Washington state Gov. Jay Inslee announced Friday that he is running for President, launching a bid in which he intends to make combating climate change the central rationale for his campaign.
Inslee announced the bid in a video made public on Friday. He is slated to hold a news conference in Seattle at a solar panel installer to expand upon his presidential announcement. He will be surrounded by friends, family and business owners who the campaign says have benefited from his climate policies in the state.
"I'm Jay Inslee and I'm running for president because I am the only candidate who will make defeating climate change our nation's number one priority," the governor says in a more-than-a-minute-long video that highlights his decades-long focus on climate change and compares tackling the issue to President John F. Kennedy's focus on going to the moon.
"We're the first generation to feel the sting of climate change. And we're the last that can do something about it," Inslee adds. "We can do this. Join our movement. This is our moment."
The video ends with a string of straight-to-camera videos from voters and supporters saying, "Our moment." Among those featured is Bill Nye, the popular television star known as "Bill Nye the Science Guy," who often talks about climate change.

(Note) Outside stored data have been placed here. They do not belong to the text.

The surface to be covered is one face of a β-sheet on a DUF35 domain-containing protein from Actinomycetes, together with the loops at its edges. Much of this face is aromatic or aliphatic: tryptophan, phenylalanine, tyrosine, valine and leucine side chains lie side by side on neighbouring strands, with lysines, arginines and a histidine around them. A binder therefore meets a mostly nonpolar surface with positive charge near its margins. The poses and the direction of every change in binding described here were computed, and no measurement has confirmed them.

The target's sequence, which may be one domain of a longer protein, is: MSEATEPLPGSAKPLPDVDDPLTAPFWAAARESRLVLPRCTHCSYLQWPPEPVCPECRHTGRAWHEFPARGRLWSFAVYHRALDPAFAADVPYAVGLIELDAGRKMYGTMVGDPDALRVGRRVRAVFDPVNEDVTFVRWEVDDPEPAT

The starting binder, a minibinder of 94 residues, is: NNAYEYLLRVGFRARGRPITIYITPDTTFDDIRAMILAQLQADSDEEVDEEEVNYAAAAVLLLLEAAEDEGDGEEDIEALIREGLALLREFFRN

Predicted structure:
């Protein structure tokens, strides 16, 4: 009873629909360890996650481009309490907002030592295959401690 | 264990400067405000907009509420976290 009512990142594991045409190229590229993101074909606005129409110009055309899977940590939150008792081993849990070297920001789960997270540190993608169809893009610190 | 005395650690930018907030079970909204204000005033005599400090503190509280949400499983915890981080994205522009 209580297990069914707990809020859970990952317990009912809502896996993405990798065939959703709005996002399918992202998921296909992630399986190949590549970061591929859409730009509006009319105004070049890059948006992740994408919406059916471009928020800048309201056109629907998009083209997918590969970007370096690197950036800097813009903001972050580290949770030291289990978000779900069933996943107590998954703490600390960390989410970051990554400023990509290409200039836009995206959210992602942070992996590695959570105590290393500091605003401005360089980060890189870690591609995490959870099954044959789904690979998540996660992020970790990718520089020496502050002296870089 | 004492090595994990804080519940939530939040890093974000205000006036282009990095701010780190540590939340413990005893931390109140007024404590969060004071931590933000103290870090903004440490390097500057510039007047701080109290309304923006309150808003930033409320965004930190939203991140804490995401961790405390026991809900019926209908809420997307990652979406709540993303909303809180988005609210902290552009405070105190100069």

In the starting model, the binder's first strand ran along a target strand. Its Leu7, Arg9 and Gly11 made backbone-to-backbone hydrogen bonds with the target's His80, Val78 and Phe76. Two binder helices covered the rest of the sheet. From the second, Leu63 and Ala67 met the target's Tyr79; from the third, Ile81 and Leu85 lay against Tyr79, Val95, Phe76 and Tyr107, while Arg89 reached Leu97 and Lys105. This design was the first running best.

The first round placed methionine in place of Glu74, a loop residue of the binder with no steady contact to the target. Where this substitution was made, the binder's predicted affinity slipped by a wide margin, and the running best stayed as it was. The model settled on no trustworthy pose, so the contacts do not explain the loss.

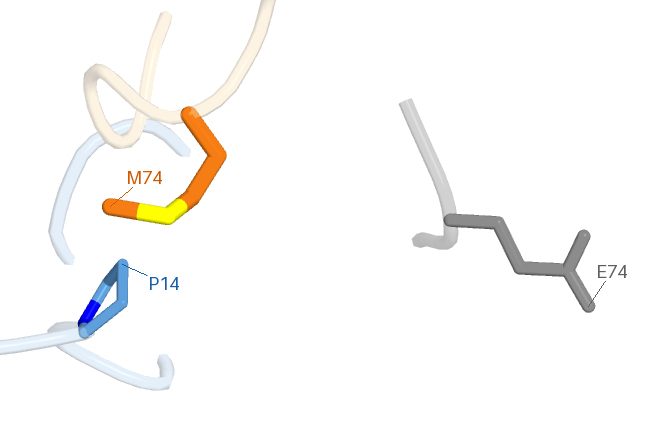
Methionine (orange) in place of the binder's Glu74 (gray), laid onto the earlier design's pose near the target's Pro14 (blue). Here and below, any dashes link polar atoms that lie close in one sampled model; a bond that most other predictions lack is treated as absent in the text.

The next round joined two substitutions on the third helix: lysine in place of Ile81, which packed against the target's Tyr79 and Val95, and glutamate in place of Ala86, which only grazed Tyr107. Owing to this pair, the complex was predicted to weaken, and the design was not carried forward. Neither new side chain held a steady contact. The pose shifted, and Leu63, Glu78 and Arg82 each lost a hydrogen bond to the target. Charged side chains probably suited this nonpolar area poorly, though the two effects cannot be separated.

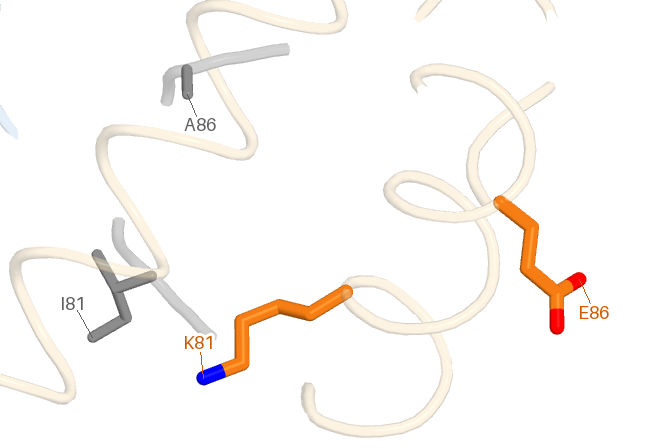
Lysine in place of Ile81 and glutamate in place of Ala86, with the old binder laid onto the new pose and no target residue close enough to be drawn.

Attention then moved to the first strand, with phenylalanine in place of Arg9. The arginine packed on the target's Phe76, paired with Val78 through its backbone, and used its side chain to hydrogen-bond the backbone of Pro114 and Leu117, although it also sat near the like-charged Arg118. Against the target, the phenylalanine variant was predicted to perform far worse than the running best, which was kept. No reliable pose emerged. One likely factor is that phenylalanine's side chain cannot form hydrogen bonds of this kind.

Inslee has been upfront about the fact that he has been exploring a presidential run for months. He now enters a crowded presidential field that boasts 12 other Democrats, including six senators, and could grow to more than 15 Democratic candidates in the coming months.
He will headquarter his campaign in Seattle, making his campaign the only 2020 operation to date to be based on the West Coast. He will follow up Friday's announcement with a trip to Iowa and Nevada in the coming days, an adviser added.
Inslee, who served as head of the Democratic Governors Association in 2018, traveled the country stumping for Democrats running for governor that year, but also used the trips to talk to Democrats about his platform focused on climate change. Inslee has told reporters and people close to him that he has been emboldened by what he has heard from those Democrats and believes there is a hunger in the country for someone with a singular focus on climate change.
"We know we have to have a candidate who will make climate change and building a clean energy economy a central focus, an organizing principle for the American people and we need a president who will do the same," Inslee told CNN in February.
"I am excited about this because, as I have traveled the country, I hear people waiting for the bugle call from the White House," Inslee continued. "We heard it from Kennedy when he said we are going to go to the moon. We need a similar bugle call to the American people on this."
Inslee has been in elected office for much of the last three decades. He was first elected to the Washington House of Representatives in 1989 and was first elected to the US House of Representatives in 1992. Inslee, though, lost his re-election bid in 1994, an election cycle called the "Republican Revolution" after the party picked up 54 seats in the House.
After a failed 1996 gubernatorial election, he successfully ran for Congress again in 1998, a job he held until he successfully ran for governor in 2012.
Inslee, by raising the minimum wage in Washington state, helping to pass a statewide paid family leave law and enacting a moratorium on the death penalty, has been an outspoken progressive executive since he became governor in 2013. But his profile truly rose after the election of President Donald Trump. After the President's inauguration in 2017, Inslee became a vocal opponent of the Republican leader, including by suing him after Trump tried to ban immigration from several Muslim majority countries.
Although Inslee has looked to make Washington state more carbon neutral during his time in office -- including by investing in a statewide fund that looks to help business go green in Washington -- the governor failed to enact a statewide carbon tax in 2018, delivering a stinging defeat for environmentalists after years of attempts to curb climate change through economic incentives. The proposal, which voters rejected by 13 percentage points, would have levied a tax of $15 per metric ton of carbon emissions, making Washington the first state in the nation to raise the cost of fossil-fuel-intensive activities.
Inslee's time as chair of the Democratic Governors Association during the 2018 cycle helped raise his profile, too. The year saw Democrats pick up seven governorships across the country, a fact that the governor has touted in the wake of the midterm elections.
He faces a significant level of skepticism from Republicans on climate change. Trump, as President, has left the Paris Climate Accord and has said he does not believe government reports that cast grave warnings about the impact of climate change. Republicans now hope to make Democrats' focus on the issue, namely through the newly proposed Green New Deal, central in their attacks against the party in 2020.
Inslee largely dismisses Trump's comments on climate change, arguing that the President doesn't understand where the American people are on the issue, especially young people.
"Donald Trump, fundamentally, is just fearful and pessimistic," he told CNN. "He doesn't think we are smart enough to do this. He is just wrong about the American people."
Inslee has praised the Green New Deal, saying it is "raising people's ambitions" and "making what might seem impossible within the realm of the possible," but the governor has not outright said he would support the entire package.